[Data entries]
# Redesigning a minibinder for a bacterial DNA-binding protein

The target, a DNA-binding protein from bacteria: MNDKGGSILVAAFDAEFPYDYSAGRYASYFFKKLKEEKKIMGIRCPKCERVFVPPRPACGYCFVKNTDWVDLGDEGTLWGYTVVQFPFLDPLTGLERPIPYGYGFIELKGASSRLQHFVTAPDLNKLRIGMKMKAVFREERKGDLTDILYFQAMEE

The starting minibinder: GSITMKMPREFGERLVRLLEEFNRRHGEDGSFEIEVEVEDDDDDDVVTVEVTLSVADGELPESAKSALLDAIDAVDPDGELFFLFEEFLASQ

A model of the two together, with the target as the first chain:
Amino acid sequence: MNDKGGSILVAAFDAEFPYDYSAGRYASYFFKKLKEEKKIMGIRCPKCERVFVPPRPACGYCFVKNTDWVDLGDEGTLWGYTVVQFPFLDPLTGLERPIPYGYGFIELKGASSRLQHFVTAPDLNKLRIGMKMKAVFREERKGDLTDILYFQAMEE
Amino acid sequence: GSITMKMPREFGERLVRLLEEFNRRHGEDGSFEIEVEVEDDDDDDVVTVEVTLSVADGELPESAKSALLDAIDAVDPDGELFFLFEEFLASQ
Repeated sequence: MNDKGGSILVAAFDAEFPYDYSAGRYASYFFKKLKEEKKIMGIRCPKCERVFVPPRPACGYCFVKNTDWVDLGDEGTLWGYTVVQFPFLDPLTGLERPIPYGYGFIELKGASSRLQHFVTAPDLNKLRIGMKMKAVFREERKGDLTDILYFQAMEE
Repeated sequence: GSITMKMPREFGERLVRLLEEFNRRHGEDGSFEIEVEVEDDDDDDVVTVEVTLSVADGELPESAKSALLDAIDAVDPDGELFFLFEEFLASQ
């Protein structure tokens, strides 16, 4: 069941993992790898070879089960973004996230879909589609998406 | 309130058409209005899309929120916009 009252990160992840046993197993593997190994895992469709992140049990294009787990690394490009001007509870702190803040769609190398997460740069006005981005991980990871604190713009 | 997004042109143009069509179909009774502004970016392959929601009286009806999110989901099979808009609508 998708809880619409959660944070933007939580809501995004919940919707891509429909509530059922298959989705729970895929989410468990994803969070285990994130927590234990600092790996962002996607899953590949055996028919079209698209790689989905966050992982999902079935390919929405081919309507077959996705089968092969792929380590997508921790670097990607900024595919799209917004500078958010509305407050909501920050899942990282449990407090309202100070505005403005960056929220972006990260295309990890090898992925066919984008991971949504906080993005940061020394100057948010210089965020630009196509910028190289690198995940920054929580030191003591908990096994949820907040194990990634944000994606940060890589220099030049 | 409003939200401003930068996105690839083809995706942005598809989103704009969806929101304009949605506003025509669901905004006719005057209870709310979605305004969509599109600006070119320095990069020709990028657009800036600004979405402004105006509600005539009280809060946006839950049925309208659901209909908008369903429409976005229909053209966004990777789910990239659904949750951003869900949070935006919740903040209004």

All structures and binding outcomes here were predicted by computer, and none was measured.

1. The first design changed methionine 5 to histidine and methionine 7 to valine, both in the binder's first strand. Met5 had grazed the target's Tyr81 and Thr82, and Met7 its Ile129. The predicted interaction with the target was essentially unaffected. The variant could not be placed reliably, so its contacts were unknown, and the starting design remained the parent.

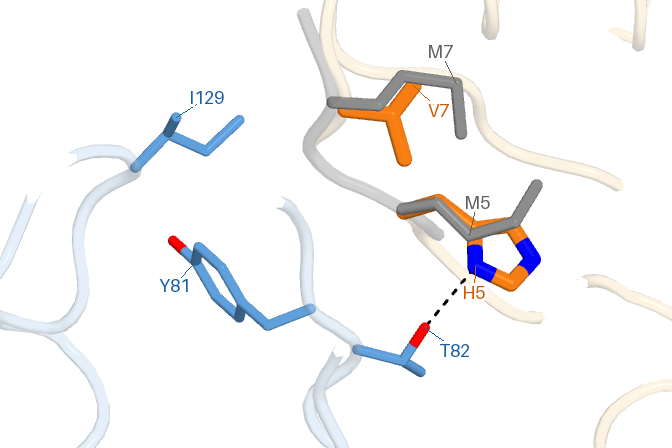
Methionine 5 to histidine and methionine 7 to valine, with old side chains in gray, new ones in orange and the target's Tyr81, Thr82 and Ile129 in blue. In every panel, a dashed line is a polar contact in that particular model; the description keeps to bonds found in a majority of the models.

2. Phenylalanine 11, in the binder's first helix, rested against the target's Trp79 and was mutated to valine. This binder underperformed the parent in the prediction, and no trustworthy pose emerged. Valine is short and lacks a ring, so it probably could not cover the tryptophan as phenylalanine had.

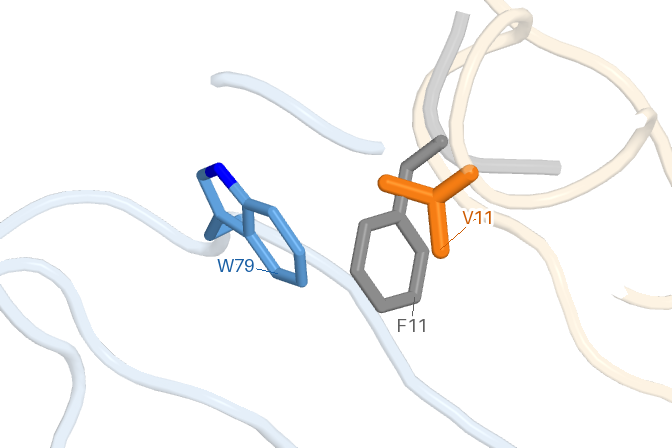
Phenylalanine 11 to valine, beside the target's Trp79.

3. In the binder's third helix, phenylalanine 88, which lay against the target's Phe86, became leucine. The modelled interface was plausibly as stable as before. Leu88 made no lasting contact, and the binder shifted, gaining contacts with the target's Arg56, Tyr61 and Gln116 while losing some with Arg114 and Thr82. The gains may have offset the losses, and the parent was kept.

...

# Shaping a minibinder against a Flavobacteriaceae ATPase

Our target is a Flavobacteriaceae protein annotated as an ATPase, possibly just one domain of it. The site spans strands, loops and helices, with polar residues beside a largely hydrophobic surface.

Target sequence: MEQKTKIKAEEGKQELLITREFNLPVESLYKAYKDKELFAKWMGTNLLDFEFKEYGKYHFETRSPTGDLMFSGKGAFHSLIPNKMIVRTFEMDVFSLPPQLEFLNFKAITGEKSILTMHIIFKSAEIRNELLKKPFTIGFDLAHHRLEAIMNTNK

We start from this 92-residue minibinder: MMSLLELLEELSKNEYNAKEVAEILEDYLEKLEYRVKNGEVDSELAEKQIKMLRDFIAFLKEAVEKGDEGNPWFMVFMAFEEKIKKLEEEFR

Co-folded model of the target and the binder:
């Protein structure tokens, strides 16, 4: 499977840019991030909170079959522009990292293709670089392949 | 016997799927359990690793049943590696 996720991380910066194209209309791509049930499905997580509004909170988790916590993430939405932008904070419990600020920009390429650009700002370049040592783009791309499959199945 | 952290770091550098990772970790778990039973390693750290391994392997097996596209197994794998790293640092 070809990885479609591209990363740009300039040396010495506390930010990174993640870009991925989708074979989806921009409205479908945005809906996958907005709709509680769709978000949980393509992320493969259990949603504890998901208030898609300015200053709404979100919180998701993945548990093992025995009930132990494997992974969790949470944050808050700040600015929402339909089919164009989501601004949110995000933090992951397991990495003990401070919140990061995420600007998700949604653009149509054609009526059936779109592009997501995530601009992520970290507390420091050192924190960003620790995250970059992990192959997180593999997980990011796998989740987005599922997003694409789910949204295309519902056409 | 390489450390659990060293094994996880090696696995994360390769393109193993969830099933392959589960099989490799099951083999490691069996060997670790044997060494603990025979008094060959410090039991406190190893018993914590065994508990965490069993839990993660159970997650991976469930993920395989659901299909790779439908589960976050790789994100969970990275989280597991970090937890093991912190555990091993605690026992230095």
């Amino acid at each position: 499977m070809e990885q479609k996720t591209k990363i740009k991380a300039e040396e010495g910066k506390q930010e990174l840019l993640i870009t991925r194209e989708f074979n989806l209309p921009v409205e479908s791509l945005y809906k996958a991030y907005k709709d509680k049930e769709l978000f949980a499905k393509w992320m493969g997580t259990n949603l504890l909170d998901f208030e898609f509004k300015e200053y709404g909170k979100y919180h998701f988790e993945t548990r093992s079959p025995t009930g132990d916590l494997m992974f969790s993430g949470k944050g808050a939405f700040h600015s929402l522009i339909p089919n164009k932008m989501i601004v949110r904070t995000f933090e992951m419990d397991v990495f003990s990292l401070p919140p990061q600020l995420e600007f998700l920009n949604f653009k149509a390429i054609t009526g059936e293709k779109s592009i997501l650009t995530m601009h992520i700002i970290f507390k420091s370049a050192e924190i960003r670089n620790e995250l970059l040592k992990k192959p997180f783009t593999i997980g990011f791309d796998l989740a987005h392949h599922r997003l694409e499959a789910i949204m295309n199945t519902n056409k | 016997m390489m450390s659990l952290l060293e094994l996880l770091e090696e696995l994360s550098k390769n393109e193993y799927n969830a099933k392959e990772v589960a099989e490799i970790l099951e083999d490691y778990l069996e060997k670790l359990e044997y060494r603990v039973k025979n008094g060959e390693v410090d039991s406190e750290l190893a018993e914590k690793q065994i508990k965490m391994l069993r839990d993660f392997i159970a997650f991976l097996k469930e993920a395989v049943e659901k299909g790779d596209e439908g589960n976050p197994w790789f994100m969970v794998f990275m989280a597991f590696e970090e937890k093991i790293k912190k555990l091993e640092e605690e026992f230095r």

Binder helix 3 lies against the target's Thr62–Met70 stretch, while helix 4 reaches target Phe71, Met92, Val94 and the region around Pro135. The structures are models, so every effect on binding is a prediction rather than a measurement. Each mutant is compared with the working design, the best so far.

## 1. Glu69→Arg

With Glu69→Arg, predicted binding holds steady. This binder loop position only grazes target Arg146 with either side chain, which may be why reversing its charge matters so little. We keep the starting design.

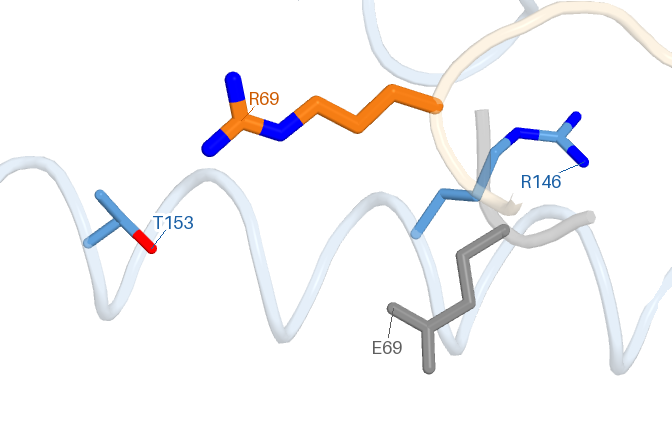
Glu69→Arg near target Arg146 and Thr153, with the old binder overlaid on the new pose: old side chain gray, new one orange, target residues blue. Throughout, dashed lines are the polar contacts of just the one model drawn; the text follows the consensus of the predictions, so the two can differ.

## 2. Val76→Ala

▸ Directions
Which lines of the records contain "predicted"? Show each of them.

▸ Final answer
All structures and binding outcomes here were predicted by computer, and none was measured.
1. The first design changed methionine 5 to histidine and methionine 7 to valine, both in the binder's first strand. Met5 had grazed the target's Tyr81 and Thr82, and Met7 its Ile129. The predicted interaction with the target was essentially unaffected. The variant could not be placed reliably, so its contacts were unknown, and the starting design remained the parent.
With Glu69→Arg, predicted binding holds steady. This binder loop position only grazes target Arg146 with either side chain, which may be why reversing its charge matters so little. We keep the starting design.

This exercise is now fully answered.